**TASK DESCRIPTION:**
Nothing but the lines below from the one holding "Client: Numbering each" up to and including the one holding "Client: What about F103->S in CDR3?" should be copied, exactly and without pictures.

**RECORDS PROVIDED:**
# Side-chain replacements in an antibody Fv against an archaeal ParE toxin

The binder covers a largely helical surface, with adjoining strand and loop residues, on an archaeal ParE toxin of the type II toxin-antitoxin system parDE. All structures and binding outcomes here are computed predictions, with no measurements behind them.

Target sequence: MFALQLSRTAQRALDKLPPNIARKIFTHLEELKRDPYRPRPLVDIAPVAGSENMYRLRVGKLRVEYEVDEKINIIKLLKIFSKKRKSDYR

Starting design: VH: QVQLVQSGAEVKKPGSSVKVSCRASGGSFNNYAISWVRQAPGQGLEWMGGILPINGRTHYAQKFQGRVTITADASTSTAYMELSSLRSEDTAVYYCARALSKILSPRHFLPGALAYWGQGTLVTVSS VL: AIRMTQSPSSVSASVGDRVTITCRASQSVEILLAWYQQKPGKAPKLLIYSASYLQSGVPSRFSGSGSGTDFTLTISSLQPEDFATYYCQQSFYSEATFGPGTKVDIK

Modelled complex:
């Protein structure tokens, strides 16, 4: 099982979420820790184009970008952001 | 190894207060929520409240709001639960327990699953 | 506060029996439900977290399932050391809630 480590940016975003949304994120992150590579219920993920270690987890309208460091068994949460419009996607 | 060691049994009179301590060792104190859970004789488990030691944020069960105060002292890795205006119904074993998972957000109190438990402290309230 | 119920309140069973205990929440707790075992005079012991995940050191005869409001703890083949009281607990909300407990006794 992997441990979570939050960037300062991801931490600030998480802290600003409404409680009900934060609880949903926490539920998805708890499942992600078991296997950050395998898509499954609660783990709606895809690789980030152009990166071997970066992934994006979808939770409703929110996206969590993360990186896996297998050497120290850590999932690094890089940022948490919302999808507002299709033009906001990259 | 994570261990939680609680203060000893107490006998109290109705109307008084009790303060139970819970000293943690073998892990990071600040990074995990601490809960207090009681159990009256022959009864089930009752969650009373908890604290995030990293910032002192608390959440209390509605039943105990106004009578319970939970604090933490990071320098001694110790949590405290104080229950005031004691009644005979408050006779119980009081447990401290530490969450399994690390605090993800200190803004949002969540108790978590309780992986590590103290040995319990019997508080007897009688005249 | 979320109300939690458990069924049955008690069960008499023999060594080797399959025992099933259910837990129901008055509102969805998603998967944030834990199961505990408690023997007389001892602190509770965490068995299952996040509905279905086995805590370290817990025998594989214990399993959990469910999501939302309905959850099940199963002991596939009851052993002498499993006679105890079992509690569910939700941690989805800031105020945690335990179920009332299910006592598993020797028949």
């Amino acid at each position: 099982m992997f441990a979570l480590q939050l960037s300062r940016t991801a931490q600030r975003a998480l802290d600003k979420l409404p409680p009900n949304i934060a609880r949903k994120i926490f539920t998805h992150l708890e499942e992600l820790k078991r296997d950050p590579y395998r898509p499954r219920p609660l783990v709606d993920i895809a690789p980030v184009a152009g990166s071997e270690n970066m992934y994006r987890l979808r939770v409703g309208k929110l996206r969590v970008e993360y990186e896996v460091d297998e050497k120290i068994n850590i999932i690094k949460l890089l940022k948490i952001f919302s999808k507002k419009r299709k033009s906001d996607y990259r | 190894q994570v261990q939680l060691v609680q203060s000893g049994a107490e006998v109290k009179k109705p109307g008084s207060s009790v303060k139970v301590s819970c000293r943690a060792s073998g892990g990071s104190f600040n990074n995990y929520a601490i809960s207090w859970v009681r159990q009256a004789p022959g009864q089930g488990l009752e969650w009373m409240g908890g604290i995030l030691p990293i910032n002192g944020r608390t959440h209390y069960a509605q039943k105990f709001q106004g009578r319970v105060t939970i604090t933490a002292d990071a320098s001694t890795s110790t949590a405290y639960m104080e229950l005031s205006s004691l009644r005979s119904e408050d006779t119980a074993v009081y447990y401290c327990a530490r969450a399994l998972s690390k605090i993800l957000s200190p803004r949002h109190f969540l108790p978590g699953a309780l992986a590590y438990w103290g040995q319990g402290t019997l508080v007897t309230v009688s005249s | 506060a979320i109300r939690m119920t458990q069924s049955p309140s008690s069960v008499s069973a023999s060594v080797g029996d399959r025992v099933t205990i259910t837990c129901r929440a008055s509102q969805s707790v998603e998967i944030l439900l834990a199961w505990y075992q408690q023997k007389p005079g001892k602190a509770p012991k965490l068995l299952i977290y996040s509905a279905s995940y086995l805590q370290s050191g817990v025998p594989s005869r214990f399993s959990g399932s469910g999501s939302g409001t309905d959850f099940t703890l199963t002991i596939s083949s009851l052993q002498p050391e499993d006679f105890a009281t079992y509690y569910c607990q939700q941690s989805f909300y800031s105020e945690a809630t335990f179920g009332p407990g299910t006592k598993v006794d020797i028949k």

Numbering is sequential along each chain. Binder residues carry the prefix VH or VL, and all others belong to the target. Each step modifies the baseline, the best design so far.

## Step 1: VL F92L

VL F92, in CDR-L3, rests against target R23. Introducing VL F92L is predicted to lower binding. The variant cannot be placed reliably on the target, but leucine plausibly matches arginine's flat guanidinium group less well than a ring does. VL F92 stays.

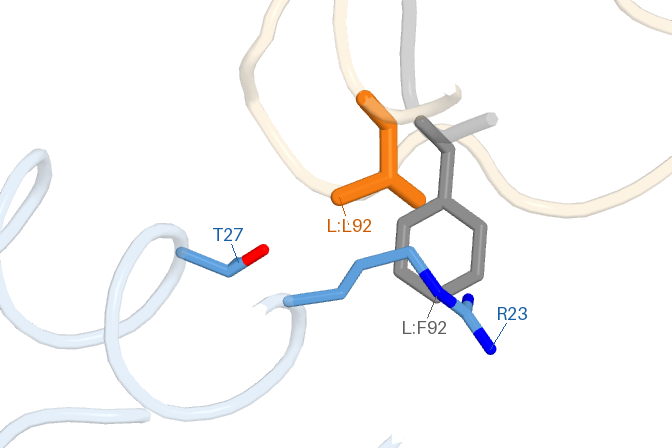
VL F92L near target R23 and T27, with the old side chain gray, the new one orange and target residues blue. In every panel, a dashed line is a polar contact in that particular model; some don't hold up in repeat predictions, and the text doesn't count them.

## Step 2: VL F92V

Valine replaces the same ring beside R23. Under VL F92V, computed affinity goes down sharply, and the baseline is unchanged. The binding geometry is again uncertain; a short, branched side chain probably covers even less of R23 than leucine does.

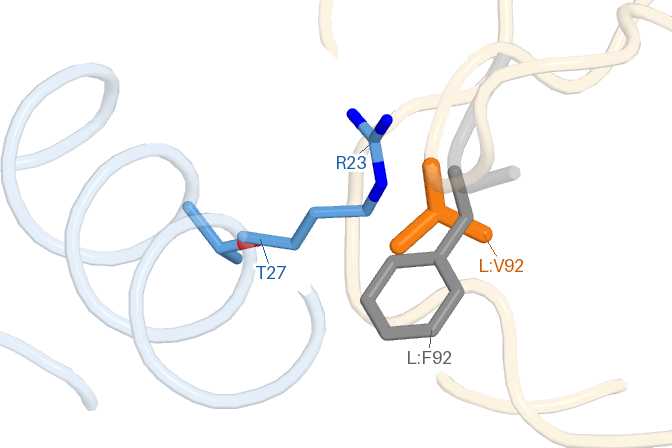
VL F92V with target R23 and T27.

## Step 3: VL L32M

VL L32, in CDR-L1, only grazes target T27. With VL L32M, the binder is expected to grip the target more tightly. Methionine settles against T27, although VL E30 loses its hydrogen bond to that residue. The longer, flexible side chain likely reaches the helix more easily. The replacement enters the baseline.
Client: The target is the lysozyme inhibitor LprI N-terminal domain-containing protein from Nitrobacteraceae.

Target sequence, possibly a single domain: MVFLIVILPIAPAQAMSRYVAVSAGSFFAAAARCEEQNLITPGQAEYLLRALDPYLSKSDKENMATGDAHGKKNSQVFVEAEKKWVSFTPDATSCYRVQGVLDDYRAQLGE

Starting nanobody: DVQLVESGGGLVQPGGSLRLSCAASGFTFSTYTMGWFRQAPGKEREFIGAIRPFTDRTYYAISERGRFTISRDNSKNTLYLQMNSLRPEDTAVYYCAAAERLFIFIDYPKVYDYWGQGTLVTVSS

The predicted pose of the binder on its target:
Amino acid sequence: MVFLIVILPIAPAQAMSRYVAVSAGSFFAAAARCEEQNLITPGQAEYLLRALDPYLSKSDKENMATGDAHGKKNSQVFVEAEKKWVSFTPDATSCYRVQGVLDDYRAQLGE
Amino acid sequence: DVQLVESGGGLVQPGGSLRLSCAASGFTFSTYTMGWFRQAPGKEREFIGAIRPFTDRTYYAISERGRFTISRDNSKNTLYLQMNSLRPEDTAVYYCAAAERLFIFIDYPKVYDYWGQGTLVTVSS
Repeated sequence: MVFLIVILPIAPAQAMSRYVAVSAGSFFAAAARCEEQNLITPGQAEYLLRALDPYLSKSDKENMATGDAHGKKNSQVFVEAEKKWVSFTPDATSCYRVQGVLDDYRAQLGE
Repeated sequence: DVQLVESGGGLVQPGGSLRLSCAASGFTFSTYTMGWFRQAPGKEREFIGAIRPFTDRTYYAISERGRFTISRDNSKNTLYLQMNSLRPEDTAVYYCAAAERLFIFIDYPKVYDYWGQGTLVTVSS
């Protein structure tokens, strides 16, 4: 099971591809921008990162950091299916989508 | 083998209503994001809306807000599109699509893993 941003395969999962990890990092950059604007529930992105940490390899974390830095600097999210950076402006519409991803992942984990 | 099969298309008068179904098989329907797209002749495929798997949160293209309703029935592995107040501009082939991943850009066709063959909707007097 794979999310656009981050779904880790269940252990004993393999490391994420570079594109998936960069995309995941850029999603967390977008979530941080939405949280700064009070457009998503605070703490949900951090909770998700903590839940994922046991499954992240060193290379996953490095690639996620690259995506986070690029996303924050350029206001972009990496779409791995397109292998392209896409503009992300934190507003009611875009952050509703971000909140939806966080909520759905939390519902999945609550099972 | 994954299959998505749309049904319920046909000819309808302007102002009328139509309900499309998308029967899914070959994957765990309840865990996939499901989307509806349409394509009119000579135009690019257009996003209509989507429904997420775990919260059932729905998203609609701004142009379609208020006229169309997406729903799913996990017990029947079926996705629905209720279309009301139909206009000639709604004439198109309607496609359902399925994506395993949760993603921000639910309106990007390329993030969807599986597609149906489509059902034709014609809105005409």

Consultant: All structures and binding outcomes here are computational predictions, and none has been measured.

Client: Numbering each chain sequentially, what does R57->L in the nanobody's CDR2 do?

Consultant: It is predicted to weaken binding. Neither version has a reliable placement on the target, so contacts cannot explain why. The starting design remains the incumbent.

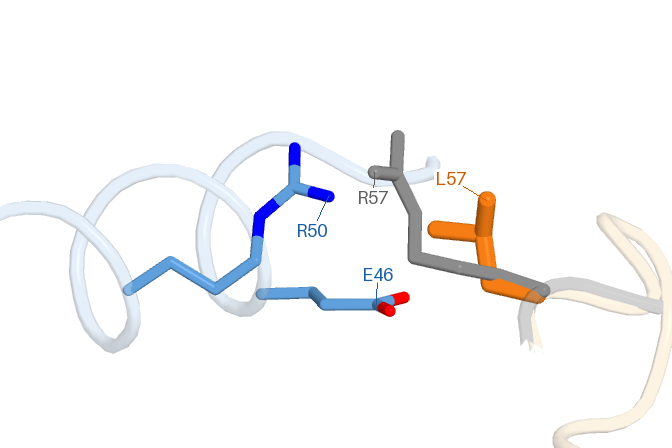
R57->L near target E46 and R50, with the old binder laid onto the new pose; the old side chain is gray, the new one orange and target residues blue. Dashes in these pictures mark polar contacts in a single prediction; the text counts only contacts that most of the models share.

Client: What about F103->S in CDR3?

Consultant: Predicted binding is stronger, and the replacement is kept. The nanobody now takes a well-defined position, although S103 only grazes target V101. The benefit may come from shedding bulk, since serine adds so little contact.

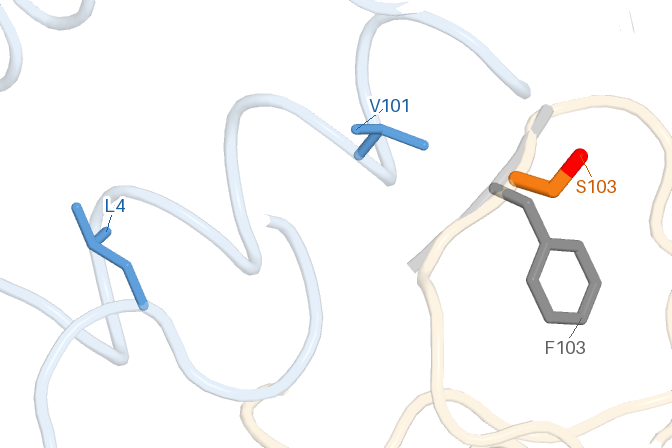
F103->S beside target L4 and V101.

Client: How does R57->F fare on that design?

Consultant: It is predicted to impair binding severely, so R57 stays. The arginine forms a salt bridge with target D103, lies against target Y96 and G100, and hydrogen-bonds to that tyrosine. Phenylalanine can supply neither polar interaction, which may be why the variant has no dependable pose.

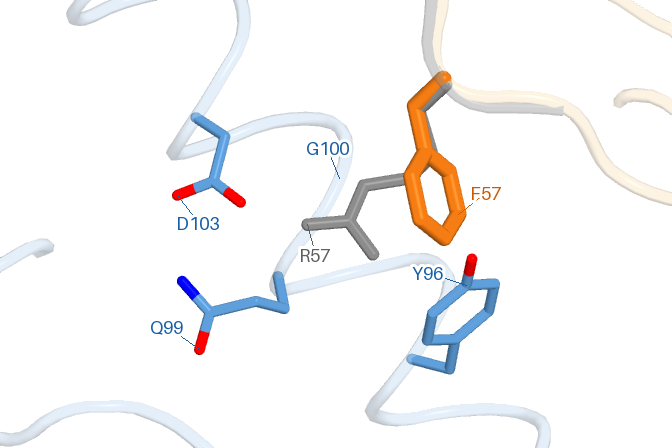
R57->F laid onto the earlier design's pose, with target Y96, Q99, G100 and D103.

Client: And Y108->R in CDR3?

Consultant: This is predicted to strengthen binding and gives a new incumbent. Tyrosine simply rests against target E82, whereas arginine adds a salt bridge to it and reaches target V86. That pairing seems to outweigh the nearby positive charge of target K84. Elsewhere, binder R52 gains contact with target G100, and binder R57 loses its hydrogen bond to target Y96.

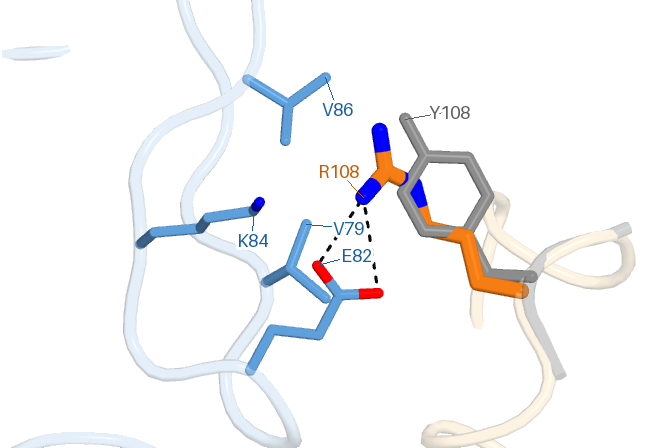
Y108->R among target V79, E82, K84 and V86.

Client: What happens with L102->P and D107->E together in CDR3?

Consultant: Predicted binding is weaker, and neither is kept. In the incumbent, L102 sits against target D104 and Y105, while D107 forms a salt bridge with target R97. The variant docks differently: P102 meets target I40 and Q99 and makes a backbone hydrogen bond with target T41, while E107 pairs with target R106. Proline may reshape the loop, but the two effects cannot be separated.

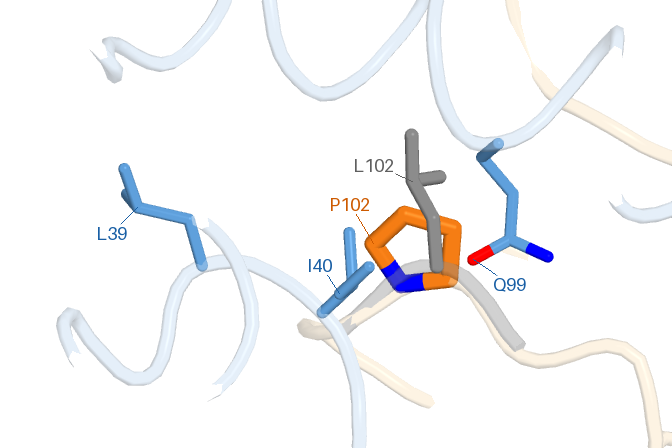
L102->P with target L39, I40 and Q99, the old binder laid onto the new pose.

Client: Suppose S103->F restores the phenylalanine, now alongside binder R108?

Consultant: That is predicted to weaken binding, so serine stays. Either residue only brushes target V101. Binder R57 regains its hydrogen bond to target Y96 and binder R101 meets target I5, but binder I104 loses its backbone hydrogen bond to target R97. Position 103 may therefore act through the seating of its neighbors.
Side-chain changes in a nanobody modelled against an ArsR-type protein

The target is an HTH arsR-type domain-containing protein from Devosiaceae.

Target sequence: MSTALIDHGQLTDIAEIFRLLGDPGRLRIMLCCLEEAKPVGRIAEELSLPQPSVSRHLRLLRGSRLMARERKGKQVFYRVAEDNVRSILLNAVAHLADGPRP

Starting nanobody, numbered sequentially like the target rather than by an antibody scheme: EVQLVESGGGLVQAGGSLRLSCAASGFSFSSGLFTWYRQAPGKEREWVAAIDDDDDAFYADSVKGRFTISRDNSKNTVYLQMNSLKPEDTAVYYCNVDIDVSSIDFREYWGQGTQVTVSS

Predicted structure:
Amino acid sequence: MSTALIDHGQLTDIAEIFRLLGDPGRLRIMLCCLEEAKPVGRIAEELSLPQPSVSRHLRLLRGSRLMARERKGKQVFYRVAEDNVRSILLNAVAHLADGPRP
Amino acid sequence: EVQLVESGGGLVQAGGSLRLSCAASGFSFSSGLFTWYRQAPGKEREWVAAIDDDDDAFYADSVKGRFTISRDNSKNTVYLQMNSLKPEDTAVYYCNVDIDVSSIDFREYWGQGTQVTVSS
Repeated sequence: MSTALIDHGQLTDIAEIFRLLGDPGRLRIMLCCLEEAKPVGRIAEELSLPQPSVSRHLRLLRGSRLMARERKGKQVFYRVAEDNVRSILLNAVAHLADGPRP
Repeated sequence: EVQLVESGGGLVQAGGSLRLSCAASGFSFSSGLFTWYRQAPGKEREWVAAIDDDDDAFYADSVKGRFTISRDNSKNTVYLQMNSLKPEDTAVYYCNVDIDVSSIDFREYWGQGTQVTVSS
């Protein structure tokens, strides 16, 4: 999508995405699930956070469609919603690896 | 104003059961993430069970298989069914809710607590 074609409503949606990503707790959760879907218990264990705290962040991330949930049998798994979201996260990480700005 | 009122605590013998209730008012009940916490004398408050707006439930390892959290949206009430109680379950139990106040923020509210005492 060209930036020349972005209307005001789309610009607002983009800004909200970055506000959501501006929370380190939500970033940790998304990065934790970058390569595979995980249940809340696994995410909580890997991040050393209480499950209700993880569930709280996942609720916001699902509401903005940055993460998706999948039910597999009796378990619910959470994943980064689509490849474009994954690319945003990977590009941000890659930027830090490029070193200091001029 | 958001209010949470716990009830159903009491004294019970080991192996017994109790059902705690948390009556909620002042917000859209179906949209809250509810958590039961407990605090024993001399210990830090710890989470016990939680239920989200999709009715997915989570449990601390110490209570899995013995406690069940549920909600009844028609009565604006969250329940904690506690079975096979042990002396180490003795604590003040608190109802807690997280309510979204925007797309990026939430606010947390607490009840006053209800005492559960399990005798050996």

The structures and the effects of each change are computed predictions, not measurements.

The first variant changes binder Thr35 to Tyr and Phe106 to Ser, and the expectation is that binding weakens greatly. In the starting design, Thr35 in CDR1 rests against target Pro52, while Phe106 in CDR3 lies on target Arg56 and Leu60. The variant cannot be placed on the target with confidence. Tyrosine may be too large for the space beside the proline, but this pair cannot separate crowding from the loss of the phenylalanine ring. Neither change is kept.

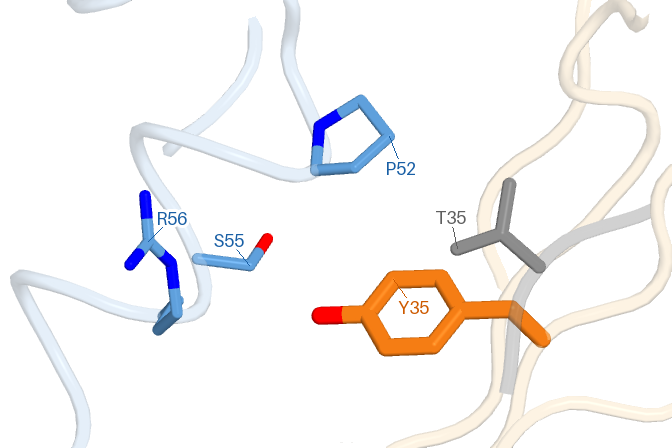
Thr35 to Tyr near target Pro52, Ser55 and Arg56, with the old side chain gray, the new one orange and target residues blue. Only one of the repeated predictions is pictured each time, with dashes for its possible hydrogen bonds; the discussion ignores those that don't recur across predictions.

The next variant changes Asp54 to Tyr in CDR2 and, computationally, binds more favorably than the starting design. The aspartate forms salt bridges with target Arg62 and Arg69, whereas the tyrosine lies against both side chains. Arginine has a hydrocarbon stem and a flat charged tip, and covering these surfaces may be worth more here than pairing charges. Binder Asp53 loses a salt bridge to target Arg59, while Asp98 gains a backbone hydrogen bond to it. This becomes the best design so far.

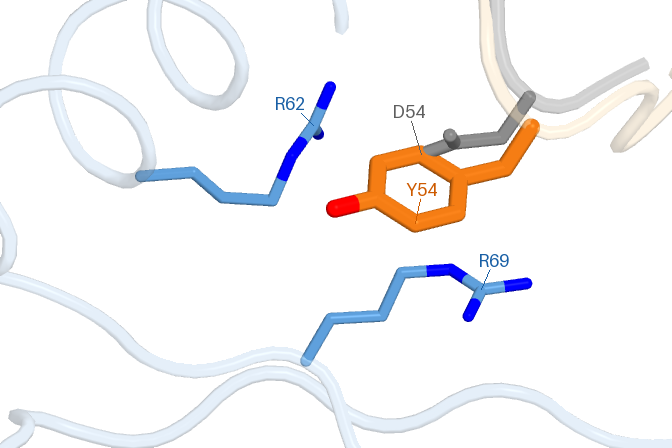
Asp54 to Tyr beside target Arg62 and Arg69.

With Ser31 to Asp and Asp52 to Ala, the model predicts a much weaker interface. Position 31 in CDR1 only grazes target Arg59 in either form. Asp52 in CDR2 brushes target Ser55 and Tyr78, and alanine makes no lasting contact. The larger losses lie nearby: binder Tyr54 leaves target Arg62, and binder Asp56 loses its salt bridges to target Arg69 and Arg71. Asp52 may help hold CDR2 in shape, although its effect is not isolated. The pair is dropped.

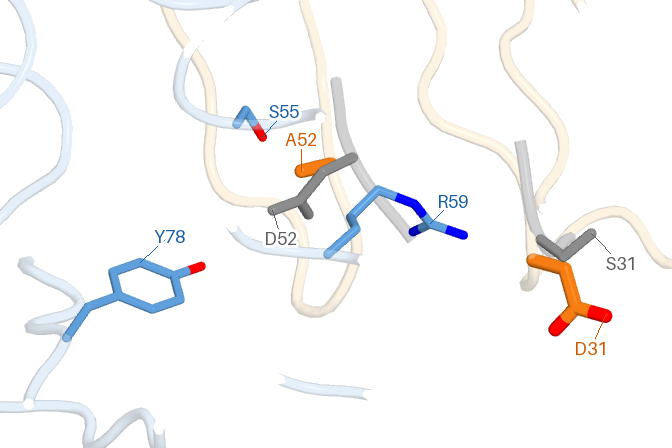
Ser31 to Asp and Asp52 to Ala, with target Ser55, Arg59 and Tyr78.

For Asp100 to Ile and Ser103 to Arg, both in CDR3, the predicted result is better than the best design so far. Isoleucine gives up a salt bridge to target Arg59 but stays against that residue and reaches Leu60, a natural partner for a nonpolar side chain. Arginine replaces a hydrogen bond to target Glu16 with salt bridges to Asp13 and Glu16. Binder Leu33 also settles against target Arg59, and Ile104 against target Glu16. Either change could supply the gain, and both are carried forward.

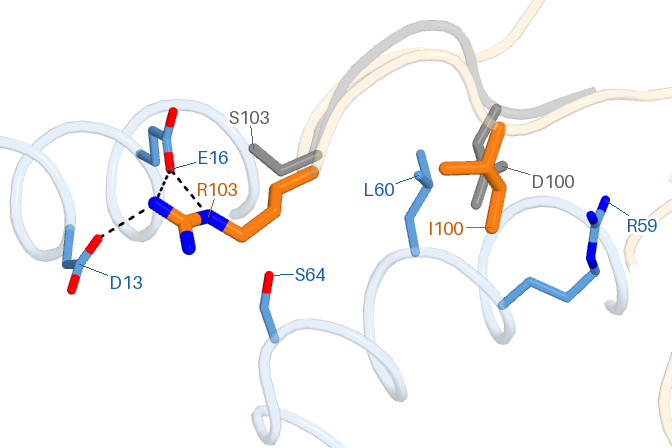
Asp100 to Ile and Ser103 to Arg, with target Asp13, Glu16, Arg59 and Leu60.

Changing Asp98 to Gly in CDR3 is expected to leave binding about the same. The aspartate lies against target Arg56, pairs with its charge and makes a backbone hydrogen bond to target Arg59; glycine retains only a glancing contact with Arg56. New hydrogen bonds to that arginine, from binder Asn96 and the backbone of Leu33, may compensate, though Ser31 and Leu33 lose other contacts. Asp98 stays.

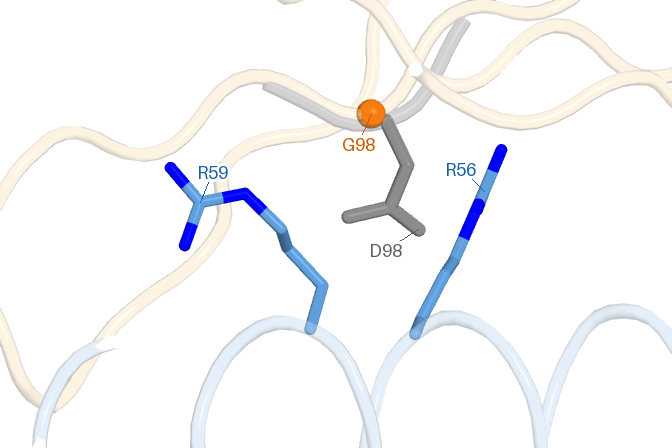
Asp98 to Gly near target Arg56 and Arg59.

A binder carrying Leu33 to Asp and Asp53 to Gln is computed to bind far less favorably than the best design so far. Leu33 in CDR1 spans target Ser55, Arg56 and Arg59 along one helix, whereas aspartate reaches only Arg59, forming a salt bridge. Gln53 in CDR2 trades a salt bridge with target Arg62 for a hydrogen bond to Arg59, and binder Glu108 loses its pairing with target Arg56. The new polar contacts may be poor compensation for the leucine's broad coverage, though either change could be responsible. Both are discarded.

**TASK SOLUTION:**
Client: Numbering each chain sequentially, what does R57->L in the nanobody's CDR2 do?

Consultant: It is predicted to weaken binding. Neither version has a reliable placement on the target, so contacts cannot explain why. The starting design remains the incumbent.

R57->L near target E46 and R50, with the old binder laid onto the new pose; the old side chain is gray, the new one orange and target residues blue. Dashes in these pictures mark polar contacts in a single prediction; the text counts only contacts that most of the models share.

Client: What about F103->S in CDR3?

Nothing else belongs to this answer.